A catastrophic rock avalanche from a tableland escarpment occurred at the Pusa village, Guizhou Province, southwest (SW) China, causing 35 fatalities and huge economic losses. The steep slope lies in the Longtan Formation coal-bearing shale of Permian, which is widely distributed in SW China. It was overlaid by brittle superstrata in Triassic and followed by gently anticline tectonic movement in Cenozoic, thus forming large-scale tableland escarpments with an “upper brittle, lower ductile” structure. Affected by underground coal mining activity at the base, this escarpment has become unstable and prone to failure. In order to further clarify the geological conditions and other influence factors for the Pusa landslide, we propose a newly improved multiple Differential Interferometric Synthetic Aperture Radar (DInSAR), named average-DInSAR, to detect the displacements on escarpments in a broad region. Extensive experimental results show that there existed obvious pre-failure displacements on the swarming escarpments, evidencing their unstable state, which were verified by field inspection.

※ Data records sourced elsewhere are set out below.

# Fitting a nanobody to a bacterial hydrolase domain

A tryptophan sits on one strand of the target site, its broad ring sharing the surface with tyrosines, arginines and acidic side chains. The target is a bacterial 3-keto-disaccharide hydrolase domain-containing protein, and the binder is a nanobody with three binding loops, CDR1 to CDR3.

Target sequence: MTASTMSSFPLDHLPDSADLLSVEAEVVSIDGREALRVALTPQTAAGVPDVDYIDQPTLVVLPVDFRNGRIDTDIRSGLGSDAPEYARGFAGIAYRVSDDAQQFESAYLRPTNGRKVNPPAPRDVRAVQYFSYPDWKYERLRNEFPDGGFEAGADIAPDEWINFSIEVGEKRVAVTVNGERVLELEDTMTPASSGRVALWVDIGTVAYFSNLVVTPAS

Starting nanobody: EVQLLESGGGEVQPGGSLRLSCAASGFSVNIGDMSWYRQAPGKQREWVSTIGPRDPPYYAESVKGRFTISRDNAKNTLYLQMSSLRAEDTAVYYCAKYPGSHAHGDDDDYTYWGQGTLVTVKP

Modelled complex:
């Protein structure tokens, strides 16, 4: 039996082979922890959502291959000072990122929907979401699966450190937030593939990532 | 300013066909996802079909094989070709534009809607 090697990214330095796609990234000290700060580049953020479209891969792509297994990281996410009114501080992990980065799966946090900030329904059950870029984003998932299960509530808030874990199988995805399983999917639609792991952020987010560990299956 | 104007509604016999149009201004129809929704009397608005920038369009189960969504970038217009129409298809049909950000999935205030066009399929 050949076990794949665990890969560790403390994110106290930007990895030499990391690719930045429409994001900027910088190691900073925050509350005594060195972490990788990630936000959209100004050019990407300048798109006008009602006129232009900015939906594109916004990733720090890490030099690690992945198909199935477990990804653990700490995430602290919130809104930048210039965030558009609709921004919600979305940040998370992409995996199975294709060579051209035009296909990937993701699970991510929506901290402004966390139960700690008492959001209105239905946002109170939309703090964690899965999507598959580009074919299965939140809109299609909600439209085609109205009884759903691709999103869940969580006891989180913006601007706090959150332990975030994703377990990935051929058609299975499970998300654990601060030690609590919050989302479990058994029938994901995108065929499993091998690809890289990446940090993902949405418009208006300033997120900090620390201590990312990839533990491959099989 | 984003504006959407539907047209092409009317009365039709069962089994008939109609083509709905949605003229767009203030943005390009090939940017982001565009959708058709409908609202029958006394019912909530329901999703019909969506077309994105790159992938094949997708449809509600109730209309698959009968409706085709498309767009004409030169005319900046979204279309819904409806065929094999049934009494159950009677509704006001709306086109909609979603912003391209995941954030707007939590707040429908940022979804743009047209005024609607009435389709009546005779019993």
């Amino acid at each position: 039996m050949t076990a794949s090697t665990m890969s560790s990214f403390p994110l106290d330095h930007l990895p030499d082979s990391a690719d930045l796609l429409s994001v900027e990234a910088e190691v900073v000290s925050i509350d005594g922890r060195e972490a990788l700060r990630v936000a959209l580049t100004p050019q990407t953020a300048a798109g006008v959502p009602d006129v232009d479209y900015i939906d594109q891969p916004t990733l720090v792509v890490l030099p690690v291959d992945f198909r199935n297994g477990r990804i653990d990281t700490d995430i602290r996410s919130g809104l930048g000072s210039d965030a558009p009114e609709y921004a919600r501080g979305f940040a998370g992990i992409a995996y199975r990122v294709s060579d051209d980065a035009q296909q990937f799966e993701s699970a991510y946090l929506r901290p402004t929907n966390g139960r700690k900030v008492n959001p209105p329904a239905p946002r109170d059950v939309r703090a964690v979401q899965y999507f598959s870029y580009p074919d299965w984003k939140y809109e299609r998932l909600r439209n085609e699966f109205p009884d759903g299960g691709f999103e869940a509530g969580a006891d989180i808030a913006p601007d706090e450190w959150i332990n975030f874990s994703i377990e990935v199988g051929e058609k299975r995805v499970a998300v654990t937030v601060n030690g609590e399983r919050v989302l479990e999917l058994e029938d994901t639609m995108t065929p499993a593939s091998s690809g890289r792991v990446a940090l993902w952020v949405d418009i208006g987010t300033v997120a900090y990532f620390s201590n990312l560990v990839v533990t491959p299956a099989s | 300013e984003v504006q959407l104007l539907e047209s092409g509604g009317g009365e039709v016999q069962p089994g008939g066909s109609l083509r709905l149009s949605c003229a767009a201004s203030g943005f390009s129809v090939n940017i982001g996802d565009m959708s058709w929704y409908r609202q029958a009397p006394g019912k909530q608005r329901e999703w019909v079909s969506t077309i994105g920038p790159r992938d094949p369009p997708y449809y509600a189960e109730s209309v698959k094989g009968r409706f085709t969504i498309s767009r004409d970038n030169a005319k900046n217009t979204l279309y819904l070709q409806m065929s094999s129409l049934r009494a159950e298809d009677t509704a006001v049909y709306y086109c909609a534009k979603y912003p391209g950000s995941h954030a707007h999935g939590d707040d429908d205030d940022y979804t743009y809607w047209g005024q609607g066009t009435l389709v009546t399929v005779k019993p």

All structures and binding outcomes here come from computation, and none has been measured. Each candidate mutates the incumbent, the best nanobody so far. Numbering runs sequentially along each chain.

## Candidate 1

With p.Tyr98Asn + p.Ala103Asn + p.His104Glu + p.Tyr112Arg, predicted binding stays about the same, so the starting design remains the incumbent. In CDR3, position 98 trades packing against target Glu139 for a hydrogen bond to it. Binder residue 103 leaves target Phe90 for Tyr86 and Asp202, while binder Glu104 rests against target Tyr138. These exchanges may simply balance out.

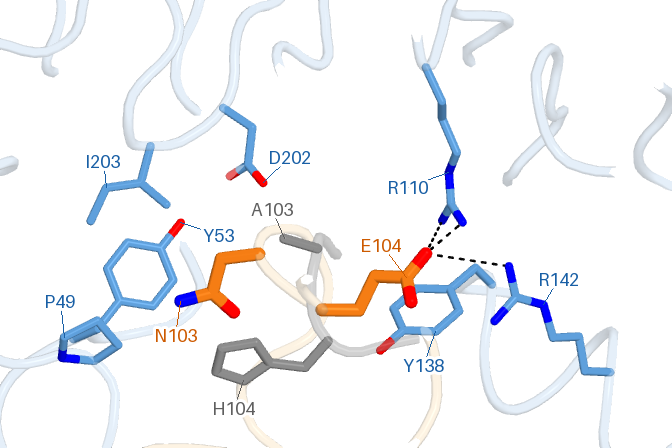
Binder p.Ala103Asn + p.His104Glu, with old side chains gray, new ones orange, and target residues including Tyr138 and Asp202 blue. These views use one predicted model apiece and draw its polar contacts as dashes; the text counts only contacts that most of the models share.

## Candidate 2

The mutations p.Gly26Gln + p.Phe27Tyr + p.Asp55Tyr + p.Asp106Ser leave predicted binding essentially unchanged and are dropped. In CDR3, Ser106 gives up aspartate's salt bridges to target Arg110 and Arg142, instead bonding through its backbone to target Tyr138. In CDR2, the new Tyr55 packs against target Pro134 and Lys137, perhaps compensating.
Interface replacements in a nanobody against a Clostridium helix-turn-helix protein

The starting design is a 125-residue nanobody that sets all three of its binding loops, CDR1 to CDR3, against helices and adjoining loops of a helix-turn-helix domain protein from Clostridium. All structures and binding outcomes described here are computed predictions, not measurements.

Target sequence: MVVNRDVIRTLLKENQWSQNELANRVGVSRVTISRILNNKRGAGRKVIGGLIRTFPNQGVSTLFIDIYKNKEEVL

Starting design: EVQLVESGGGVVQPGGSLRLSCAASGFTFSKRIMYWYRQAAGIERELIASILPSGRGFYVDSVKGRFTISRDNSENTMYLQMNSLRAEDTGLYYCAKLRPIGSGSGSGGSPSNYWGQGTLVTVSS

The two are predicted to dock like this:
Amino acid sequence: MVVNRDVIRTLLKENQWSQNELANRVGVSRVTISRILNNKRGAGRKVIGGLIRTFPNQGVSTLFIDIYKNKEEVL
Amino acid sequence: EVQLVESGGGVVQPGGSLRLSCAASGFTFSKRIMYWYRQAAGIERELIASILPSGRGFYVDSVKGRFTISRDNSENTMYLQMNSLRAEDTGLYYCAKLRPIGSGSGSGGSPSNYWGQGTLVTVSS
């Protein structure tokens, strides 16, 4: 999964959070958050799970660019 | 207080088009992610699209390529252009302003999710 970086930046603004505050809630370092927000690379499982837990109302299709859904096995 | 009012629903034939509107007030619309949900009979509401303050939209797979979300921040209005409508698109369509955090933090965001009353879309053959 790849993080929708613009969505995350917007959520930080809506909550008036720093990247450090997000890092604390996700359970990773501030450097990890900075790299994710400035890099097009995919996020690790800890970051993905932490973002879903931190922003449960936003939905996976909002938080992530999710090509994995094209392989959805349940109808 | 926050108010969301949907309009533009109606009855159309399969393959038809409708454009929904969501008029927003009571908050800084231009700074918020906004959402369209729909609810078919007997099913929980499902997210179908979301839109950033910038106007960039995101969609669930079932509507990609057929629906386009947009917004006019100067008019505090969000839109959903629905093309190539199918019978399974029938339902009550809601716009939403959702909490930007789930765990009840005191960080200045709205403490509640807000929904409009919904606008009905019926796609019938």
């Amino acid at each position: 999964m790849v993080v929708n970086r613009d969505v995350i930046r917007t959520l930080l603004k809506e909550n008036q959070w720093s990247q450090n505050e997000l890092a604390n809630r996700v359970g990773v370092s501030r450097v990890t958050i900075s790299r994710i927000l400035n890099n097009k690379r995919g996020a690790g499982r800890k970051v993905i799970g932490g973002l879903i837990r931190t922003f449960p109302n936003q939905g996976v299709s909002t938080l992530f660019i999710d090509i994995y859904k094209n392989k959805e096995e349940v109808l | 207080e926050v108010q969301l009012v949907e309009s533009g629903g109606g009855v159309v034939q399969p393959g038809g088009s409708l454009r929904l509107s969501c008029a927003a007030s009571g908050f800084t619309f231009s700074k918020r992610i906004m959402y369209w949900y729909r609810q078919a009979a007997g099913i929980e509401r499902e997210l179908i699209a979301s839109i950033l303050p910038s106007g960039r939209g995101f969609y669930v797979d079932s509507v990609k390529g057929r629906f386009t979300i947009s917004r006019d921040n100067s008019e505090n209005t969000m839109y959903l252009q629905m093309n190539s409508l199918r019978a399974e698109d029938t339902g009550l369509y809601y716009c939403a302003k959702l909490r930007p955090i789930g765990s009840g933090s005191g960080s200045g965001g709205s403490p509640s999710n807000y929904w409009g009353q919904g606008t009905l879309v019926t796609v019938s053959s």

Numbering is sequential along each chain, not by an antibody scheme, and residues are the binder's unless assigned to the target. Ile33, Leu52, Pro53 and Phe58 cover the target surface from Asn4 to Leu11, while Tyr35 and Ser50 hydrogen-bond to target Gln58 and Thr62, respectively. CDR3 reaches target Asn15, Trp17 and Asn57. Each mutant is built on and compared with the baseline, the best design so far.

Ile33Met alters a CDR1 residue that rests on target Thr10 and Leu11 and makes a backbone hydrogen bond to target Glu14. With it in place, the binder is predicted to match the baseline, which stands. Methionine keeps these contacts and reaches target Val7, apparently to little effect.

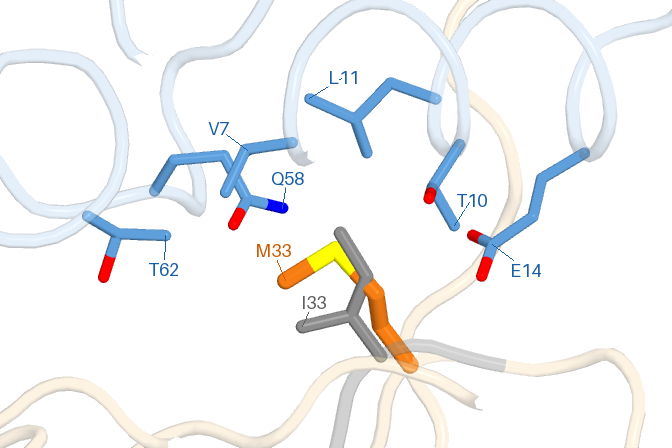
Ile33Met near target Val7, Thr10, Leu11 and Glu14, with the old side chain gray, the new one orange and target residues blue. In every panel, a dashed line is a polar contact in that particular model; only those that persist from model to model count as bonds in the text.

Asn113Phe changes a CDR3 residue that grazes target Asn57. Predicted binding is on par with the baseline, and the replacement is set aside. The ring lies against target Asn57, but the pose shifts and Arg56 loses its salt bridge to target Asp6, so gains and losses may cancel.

The spatiotemporal correlation analysis suggests that this abnormal deformation is probably induced by underground coal mining in the vicinity. Further confirming that the special geological conditions and nearby coal mining activity were responsible for the 2017 Pusa rock avalanche. Our study also demonstrates that the average-DInSAR method is simple and effective, which can overcome low coherence and noise of DInSAR, especially for shorter X- or C-band SAR data. Application of proposed method would permit to detect displacement before slope failure with higher re-visiting frequency, thus helping define early warning strategies for landslides in area with similar geological conditions.